Kritiker monieren, dass diese Kürzungen eine Reaktion auf rechtsextreme Proteste seien. Im vergangenen Jahr gab es immer wieder Demonstrationen und gewalttätige Ausschreitungen gegen Flüchtlingsunterkünfte, einige wurden niedergebrannt, bevor sie eröffnet werden konnten.

Ortschaft mit 800 Iren und 1.400 Ukrainern

Aber es sind nicht nur Rechtsextreme, die protestieren. Die irische Willkommenskultur insgesamt hat Schaden genommen, was nicht zuletzt an den Regierungsmaßnahmen liegt. So sucht man Flüchtlingsunterkünfte in den vornehmen Dubliner Vierteln vergeblich. Auf dem Land, vor allem in den Touristengegenden, sind hingegen die meisten Hotels den ukrainischen Flüchtlingen vorbehalten. In dem kleinen Ort Lisdoonvarna zum Beispiel mit seinen rund 800 Einwohnern wohnen 1.400 Ukrainer.

Der Ort lebt seit 150 Jahren von dem traditionellen Heiratsmarkt, der den ganzen September über stattfindet. Deshalb gibt es überdurchschnittlich viele Hotels, die nun allesamt belegt sind. Für die Hotelbesitzer ist das ein gutes Geschäft, aber die Restaurants, Pubs und Geschäfte gehen leer aus, denn die Touristen, die früher aus allen Teilen Irlands und aus dem Ausland kamen, können nicht mehr über Nacht bleiben.

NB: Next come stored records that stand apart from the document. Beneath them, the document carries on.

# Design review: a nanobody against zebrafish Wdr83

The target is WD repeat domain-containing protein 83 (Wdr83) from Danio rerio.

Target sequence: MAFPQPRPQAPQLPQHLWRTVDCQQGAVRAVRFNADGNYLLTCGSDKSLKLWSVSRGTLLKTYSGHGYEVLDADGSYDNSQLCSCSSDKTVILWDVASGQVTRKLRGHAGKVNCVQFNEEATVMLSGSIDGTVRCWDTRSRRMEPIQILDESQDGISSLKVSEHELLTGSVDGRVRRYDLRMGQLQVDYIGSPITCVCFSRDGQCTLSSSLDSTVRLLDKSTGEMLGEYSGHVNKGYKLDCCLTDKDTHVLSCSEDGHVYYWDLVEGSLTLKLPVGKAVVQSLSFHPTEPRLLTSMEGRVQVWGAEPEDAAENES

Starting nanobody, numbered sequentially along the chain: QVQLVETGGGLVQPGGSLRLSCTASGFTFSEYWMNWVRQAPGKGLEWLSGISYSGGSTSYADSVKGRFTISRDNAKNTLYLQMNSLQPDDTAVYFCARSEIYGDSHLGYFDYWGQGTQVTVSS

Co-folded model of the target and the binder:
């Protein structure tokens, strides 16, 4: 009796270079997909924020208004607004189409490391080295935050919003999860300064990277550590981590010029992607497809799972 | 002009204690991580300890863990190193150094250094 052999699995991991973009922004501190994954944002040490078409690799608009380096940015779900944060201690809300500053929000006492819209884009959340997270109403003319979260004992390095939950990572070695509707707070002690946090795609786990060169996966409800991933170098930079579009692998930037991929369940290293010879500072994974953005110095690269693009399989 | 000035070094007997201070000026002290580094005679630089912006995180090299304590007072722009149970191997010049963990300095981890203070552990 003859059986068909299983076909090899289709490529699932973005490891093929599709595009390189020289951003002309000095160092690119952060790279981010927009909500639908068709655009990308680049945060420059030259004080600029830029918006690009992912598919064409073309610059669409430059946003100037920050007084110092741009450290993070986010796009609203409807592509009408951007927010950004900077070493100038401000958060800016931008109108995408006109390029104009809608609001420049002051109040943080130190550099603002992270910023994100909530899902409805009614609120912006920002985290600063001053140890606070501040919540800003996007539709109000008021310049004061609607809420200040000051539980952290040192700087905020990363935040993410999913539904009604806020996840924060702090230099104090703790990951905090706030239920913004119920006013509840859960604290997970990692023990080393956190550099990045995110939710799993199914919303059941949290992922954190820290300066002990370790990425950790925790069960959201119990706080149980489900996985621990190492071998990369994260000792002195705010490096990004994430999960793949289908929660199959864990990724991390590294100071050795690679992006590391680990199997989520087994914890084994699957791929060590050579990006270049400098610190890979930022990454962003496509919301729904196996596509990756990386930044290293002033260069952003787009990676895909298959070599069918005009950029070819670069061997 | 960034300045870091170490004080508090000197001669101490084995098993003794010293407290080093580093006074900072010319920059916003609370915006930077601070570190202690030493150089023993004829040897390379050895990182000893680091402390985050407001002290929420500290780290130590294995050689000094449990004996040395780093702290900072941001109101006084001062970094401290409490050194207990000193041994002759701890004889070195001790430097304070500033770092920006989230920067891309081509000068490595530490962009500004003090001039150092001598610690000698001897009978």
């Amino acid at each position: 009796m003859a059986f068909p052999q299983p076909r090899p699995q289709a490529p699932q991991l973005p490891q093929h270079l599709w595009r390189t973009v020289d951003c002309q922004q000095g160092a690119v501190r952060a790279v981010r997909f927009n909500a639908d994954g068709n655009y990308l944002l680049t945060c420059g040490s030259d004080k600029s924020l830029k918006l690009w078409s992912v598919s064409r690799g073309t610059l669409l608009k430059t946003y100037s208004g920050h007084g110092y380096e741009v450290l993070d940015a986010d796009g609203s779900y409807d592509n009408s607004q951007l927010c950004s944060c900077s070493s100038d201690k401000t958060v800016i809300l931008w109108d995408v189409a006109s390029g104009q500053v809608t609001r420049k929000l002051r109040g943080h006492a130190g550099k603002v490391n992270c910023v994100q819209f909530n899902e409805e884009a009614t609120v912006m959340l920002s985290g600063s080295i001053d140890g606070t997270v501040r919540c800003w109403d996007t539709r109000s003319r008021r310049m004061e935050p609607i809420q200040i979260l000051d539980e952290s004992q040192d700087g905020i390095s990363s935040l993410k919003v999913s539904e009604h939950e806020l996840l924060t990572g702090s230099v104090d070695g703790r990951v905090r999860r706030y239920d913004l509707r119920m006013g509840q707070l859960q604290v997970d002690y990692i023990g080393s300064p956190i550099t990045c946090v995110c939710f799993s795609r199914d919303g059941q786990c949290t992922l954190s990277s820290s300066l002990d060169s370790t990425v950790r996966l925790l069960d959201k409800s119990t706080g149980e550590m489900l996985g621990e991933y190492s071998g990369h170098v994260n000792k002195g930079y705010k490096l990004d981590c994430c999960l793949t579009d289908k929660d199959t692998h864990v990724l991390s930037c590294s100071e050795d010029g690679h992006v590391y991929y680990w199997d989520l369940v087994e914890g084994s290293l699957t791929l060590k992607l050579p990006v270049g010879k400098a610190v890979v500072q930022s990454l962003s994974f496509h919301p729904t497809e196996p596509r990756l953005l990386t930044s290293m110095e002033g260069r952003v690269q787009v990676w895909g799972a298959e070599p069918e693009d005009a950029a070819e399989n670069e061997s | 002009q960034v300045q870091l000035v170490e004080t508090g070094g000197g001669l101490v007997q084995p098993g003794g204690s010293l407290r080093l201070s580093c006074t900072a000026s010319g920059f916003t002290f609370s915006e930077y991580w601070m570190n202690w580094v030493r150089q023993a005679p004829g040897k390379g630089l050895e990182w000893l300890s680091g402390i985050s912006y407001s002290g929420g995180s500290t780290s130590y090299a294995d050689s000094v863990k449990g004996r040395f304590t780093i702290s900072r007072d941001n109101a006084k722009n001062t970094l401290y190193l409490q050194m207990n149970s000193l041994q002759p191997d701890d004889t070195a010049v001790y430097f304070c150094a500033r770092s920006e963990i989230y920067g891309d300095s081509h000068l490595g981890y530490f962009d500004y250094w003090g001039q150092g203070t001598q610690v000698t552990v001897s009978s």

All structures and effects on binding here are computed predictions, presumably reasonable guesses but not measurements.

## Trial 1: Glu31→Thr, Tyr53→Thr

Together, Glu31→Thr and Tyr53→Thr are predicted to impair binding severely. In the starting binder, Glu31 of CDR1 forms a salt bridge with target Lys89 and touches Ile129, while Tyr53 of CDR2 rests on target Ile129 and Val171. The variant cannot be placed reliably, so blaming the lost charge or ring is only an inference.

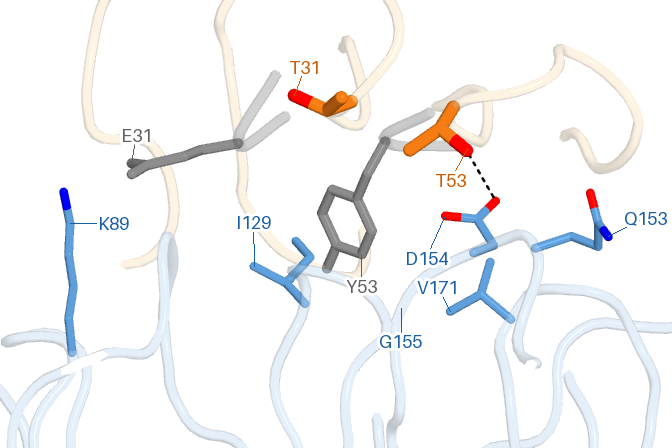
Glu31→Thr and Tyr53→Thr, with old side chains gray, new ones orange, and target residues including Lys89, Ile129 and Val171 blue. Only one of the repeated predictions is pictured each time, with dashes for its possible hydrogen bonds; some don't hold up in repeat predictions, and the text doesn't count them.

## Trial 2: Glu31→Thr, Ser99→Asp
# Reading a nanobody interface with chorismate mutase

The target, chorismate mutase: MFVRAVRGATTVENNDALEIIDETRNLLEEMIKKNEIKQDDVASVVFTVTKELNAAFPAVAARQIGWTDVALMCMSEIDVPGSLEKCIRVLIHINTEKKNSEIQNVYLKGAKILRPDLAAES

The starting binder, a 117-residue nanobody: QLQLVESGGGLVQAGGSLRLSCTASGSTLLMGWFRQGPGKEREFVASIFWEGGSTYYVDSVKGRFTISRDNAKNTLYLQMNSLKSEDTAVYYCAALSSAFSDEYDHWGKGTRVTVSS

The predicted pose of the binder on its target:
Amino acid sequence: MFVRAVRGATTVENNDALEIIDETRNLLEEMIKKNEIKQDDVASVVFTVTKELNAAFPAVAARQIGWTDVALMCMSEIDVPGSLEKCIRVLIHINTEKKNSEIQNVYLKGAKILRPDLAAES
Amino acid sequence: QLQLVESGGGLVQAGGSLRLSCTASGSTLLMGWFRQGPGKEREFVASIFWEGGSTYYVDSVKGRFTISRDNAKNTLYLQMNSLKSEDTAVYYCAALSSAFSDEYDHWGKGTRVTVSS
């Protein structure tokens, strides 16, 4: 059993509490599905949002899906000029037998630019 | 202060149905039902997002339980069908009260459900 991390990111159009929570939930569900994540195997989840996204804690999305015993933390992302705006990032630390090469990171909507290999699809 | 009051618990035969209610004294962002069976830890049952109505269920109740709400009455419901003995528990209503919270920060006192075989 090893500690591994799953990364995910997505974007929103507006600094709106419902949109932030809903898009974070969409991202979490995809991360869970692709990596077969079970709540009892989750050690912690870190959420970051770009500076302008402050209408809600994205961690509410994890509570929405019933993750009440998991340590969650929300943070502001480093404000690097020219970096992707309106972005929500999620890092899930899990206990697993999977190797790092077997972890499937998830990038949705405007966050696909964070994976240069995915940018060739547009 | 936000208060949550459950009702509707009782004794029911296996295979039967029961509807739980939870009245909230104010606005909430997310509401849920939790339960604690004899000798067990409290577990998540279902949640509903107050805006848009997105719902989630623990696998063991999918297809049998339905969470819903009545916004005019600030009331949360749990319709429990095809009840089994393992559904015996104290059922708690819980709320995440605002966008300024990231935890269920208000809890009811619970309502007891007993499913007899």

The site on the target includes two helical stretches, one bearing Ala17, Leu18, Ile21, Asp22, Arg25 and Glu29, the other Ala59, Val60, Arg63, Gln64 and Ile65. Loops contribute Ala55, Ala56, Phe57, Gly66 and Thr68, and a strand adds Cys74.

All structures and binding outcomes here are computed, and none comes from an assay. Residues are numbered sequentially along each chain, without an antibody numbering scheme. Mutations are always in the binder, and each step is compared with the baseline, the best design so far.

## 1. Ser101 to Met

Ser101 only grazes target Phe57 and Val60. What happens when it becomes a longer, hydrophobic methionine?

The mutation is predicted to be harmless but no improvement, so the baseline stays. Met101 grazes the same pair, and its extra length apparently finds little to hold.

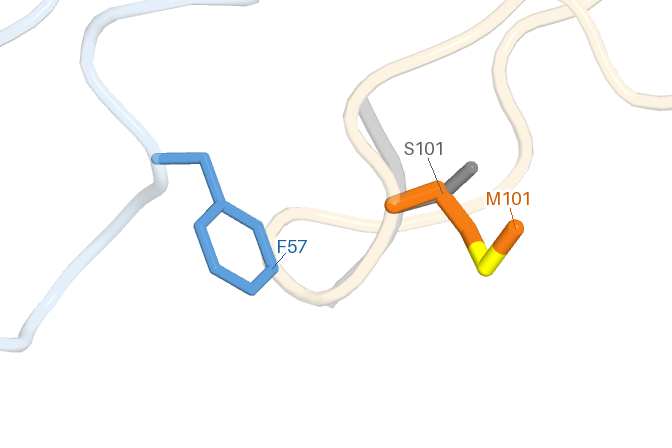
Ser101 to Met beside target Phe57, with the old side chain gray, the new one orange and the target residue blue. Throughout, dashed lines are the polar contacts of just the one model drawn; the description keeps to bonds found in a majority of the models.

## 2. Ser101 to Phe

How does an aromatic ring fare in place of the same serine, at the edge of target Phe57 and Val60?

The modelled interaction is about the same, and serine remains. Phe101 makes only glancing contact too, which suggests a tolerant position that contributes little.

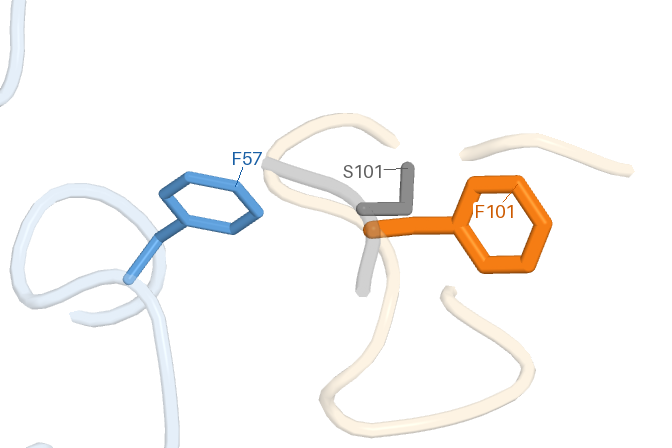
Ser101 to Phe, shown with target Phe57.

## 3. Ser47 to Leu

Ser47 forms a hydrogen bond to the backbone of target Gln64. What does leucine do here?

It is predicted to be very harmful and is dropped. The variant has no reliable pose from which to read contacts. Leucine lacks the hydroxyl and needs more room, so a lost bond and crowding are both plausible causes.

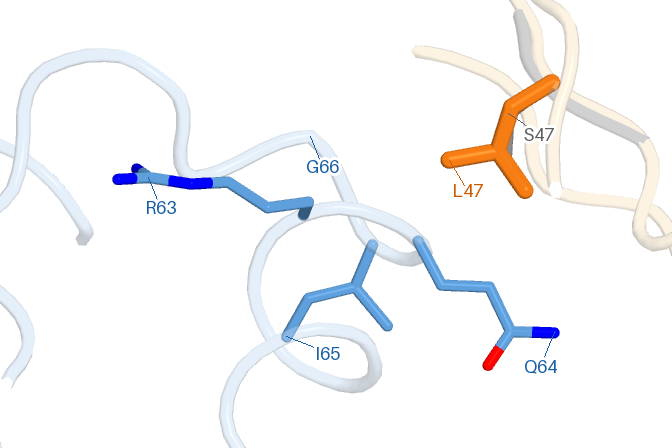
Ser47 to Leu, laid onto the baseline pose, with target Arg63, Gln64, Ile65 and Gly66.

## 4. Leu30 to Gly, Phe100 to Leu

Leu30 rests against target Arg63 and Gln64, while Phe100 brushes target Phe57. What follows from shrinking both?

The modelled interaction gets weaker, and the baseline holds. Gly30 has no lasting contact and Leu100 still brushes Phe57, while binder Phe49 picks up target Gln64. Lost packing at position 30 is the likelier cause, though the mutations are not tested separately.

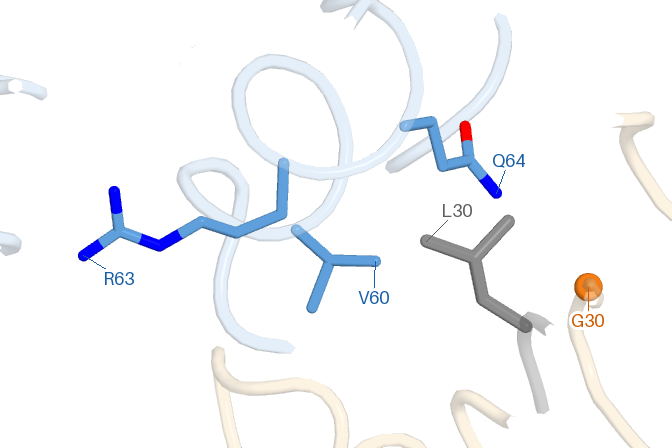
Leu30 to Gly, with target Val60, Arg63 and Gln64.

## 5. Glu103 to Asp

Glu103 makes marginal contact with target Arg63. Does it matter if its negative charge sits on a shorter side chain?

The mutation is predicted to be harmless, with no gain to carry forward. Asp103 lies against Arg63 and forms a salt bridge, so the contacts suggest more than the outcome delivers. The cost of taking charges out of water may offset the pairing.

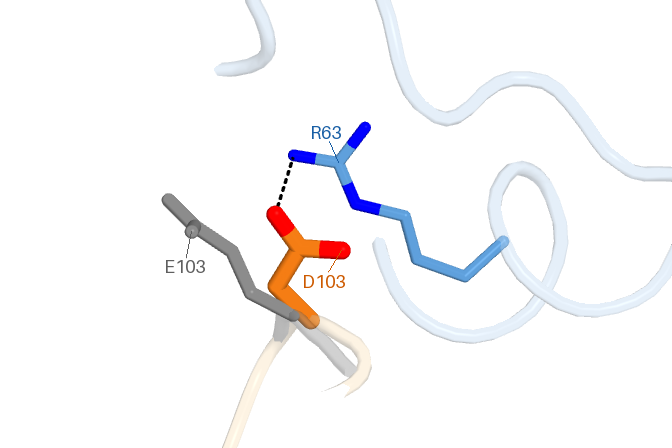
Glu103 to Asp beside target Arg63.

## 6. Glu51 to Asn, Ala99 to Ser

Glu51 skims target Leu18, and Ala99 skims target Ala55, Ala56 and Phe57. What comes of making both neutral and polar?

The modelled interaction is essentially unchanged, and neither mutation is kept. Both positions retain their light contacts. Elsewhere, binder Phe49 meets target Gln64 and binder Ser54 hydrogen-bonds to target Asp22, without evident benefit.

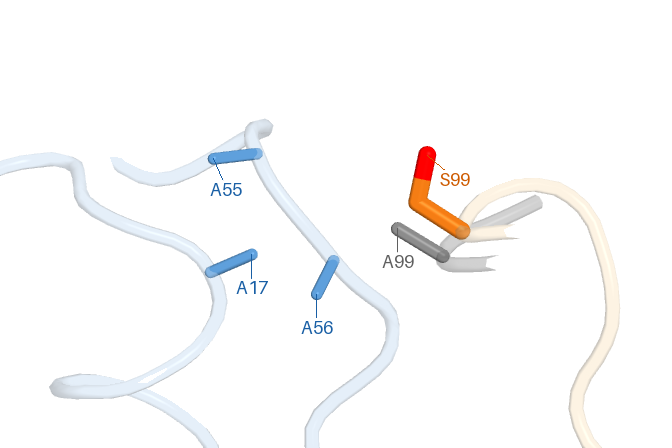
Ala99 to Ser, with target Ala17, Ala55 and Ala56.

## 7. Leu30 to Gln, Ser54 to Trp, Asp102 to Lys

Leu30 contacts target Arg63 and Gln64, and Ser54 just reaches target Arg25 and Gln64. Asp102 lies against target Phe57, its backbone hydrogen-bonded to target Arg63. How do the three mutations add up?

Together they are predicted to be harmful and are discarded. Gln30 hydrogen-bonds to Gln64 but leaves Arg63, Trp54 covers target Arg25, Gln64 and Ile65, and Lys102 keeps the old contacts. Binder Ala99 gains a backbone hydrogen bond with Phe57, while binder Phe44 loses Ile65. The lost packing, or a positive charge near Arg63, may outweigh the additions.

Noch nehmen es die meisten Einwohner gelassen hin. Bisher sind die Rechtsextremen eine verschwindend kleine Minderheit. Aber sie rüsten sich für die Wahlen, die vielleicht schon in diesem Jahr, spätestens aber im März 2025 stattfinden werden. Mit Hilfe der Stimmungsmache gegen Flüchtlinge wollen sie zum ersten Mal ein Mandat gewinnen.